I think we should just bite the bullet and sign that 18-year-old, sidearming, knuckleballing woman from Japan to strengthen the bullpen.
You know, Eri Yoshida.
It'd be brilliant:
Increased attendance? Check.
Increased merchandising? Check.
Plausible deniability when she's no better than the rest of the bullpen? Check.
Hi Rany,
re: "while they were signing hitters like they were a kid in an outfielder store, they didn’t make a single move to address their bullpen."
I don't know what you are talking about... they picked up future pen pitcher Brian Anderson at the Outfield Store. No other team saw the value there. I think that he is heading to Idaho Falls to get started. sigh...
I imagine Trey in my head like the general from Full Metal Jacket, screaming about how he loves the smell of napalm in the morning as he watches our bullpen explode while he throws fire bomb after fire bomb at the problem.

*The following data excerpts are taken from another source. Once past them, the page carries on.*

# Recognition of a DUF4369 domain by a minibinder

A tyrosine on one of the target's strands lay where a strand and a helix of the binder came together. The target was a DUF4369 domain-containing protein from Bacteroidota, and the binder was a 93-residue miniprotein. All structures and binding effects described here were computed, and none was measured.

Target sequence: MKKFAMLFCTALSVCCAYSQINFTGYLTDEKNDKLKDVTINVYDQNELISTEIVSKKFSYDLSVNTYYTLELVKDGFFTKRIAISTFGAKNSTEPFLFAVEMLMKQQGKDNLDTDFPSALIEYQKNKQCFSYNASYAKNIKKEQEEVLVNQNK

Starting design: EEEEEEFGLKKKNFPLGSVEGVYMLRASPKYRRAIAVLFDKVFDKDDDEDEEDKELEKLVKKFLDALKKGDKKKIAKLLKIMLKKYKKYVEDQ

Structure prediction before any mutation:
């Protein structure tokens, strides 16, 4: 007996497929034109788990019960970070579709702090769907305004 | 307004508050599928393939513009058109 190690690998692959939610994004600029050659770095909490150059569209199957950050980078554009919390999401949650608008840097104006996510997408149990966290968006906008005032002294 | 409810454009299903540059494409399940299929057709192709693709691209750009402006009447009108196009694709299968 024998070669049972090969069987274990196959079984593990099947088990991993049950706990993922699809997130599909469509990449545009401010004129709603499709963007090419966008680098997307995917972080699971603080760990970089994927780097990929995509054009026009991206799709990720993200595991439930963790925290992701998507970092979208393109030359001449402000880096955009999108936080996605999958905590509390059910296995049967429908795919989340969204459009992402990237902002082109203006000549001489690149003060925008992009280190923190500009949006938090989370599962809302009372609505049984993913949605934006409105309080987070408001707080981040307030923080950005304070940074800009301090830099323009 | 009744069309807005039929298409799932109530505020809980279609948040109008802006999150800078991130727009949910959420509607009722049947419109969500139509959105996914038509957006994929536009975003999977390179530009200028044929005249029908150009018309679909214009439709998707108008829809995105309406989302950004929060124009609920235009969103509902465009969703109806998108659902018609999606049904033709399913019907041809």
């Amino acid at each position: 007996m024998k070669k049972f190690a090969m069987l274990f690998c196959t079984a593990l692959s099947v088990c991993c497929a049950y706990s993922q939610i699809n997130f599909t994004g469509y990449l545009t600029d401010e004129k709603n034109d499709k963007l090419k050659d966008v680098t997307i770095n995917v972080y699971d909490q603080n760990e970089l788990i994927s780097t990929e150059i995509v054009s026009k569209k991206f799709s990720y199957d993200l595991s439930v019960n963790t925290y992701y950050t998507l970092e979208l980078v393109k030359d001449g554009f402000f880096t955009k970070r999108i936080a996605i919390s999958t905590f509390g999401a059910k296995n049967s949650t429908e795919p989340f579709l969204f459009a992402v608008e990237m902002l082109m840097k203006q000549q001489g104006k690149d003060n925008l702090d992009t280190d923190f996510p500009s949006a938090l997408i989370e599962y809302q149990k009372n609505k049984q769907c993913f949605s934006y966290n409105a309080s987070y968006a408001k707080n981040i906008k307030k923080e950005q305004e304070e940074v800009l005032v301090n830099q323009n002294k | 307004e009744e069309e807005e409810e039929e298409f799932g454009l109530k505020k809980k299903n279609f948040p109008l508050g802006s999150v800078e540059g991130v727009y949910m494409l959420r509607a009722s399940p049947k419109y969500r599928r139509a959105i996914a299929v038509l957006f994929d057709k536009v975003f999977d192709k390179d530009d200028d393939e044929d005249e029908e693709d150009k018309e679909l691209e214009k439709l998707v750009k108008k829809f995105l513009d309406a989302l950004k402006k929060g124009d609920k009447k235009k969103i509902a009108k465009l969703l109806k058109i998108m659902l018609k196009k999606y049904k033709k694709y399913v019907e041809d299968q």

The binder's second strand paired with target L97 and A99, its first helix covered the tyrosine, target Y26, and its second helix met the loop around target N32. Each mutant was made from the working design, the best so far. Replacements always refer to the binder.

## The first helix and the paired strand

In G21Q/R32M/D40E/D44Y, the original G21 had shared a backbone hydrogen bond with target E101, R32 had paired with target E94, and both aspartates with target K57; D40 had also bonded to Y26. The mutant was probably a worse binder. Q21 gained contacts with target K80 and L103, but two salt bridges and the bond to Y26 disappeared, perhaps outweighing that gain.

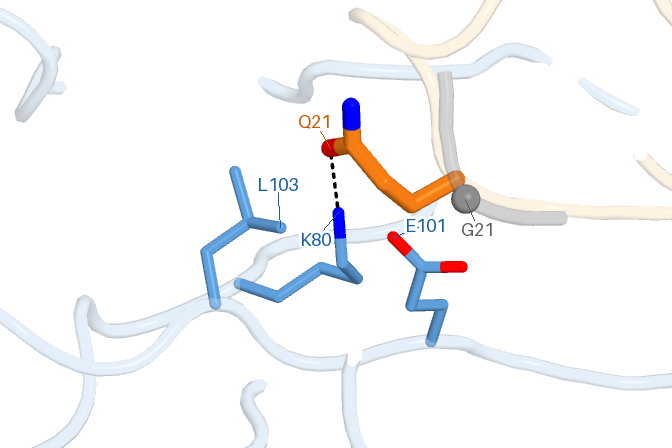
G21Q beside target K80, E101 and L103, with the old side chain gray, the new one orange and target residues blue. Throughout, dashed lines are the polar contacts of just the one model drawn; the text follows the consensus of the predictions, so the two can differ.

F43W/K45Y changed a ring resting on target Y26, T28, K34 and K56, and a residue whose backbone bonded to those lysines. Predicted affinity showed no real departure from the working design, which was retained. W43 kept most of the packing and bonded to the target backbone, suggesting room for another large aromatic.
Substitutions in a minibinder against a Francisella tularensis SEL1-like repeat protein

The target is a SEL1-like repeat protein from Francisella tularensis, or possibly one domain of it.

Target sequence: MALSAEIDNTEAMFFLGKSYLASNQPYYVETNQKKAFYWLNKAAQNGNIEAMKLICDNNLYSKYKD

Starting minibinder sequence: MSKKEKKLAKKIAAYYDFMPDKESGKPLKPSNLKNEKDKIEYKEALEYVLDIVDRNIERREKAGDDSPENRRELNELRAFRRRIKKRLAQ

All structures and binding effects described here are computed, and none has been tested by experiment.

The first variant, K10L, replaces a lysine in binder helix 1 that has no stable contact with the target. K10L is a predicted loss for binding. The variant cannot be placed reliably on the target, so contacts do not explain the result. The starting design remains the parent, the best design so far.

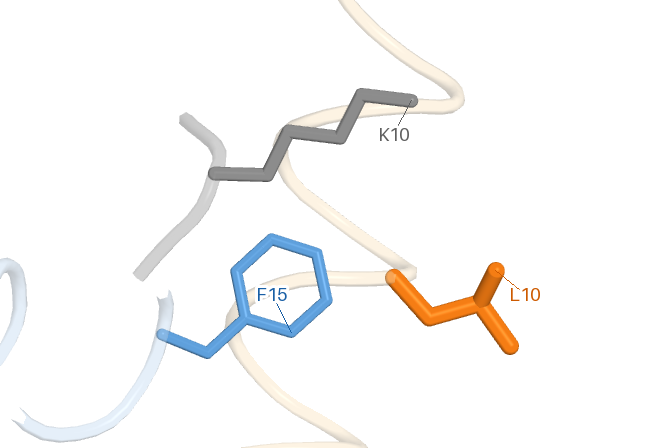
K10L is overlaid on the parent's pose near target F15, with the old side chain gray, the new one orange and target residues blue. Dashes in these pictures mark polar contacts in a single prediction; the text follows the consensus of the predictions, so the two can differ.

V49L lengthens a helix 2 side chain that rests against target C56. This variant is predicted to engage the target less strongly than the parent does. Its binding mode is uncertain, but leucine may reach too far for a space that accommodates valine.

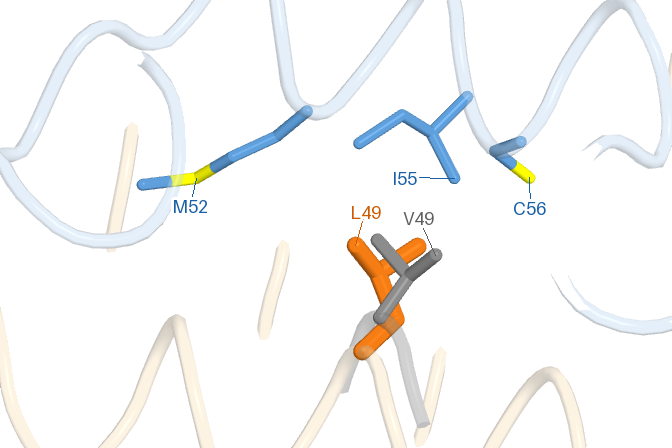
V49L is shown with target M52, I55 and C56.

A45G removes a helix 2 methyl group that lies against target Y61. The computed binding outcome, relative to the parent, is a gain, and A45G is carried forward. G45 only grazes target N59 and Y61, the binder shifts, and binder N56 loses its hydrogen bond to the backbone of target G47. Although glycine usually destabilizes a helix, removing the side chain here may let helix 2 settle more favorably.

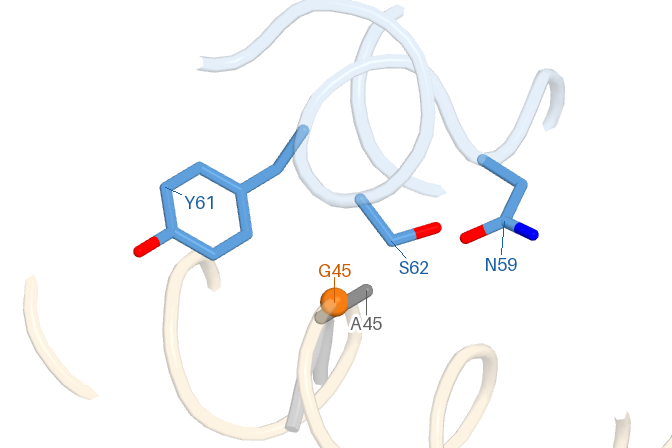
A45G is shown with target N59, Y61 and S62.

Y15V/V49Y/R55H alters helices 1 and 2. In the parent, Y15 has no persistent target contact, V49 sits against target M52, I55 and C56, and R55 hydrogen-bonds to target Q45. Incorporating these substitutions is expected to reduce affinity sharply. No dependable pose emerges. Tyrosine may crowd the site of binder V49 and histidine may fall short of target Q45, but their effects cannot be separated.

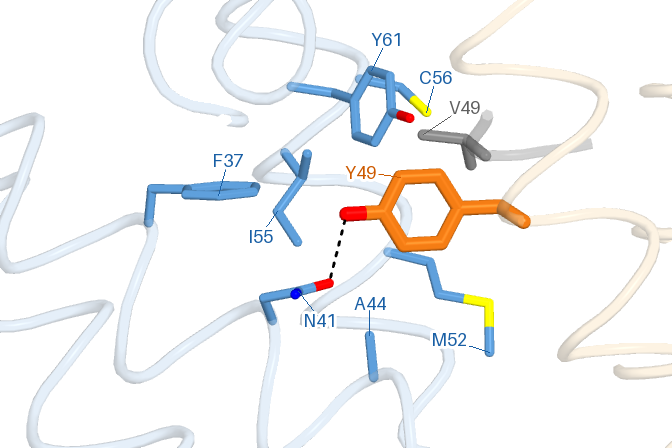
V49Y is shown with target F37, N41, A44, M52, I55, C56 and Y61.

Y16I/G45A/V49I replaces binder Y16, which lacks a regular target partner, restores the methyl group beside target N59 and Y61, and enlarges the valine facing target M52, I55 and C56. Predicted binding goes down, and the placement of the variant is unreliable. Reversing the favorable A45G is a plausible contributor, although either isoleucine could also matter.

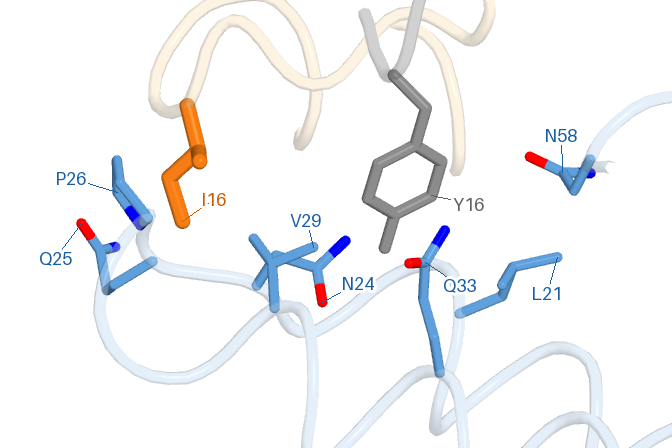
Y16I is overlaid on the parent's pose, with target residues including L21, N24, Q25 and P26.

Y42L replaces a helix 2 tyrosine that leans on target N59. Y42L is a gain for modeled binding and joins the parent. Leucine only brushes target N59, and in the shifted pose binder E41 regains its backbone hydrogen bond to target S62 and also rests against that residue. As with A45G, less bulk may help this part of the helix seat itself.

They took Chris Hayes off the DL when Gordon was upgraded. I hope he comes out strong, and they have no choice but to bring him up. Then again, he could have a sub 1 ERA and they still might not do it. Y'know, because Moore hates him.
FIRE DAYTON MOOREON!
FIRE TREY HILLMAN TOO!
well...we suck again.... its going to be a long season,
Pedro Martinez is still out there, waiting for the ball.